» TO DO:
Of the entries that follow, how many lines hold the string "like"? Write the number and nothing more.

[[ EXERCISE INPUTS open ]]

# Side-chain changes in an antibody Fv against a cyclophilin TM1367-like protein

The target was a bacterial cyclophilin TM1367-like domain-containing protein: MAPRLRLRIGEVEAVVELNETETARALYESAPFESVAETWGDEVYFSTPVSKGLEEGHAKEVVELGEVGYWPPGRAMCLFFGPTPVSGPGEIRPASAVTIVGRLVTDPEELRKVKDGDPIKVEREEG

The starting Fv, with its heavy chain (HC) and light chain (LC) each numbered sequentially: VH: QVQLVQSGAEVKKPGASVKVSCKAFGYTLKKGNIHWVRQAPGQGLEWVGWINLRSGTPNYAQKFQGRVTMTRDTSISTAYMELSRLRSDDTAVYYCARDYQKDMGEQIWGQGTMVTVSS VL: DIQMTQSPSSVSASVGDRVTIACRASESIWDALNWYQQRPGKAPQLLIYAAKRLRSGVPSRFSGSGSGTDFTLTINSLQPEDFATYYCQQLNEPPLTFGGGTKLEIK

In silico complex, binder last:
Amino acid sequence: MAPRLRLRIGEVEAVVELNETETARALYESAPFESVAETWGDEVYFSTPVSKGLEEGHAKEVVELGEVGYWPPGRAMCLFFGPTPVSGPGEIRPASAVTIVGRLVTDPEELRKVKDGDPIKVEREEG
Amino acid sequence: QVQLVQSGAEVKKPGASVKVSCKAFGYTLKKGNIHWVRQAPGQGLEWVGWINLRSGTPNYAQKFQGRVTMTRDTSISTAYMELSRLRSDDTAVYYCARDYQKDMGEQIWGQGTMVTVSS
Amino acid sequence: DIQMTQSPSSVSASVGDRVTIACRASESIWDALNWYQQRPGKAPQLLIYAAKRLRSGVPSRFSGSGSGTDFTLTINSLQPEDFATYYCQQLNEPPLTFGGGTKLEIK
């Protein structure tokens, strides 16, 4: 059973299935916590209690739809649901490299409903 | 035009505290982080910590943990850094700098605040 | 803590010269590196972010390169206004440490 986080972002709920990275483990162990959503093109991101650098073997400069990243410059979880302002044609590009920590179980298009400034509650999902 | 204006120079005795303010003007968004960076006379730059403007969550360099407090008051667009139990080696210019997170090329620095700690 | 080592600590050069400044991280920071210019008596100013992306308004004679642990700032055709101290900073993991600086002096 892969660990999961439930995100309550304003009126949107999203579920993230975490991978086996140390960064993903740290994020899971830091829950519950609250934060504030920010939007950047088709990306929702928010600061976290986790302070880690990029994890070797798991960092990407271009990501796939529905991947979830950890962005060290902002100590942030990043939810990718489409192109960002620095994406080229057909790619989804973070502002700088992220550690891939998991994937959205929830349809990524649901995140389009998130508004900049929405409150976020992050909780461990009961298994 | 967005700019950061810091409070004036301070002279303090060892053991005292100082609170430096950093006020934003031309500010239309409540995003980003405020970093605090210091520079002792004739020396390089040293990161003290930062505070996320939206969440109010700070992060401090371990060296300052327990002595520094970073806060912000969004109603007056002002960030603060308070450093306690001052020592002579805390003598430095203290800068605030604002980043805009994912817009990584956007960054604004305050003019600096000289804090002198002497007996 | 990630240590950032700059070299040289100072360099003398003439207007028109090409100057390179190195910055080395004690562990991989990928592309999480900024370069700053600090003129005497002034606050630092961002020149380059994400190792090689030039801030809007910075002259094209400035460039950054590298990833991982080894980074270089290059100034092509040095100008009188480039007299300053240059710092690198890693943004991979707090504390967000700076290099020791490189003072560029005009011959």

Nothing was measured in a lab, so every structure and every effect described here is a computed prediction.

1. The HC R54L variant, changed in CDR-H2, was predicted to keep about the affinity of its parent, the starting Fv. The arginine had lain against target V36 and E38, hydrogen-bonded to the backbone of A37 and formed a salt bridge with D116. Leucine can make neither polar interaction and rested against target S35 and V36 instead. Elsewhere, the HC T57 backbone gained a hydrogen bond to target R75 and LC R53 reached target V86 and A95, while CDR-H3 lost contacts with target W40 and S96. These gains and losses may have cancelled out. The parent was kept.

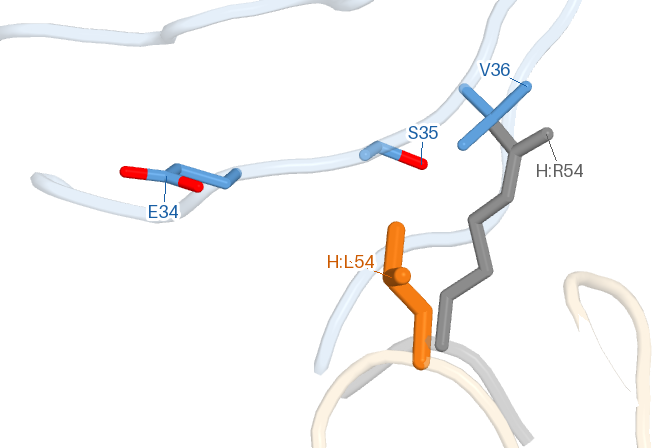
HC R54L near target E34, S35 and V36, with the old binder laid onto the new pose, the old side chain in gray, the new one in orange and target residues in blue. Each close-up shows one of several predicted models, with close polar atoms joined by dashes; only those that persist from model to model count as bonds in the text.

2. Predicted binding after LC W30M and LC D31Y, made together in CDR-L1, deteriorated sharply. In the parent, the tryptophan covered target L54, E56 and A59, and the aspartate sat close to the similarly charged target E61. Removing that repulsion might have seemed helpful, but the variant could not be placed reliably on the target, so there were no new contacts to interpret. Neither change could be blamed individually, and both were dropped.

[[ EXERCISE INPUTS closed ]]

» RESPONSE TO THIS EXERCISE:
2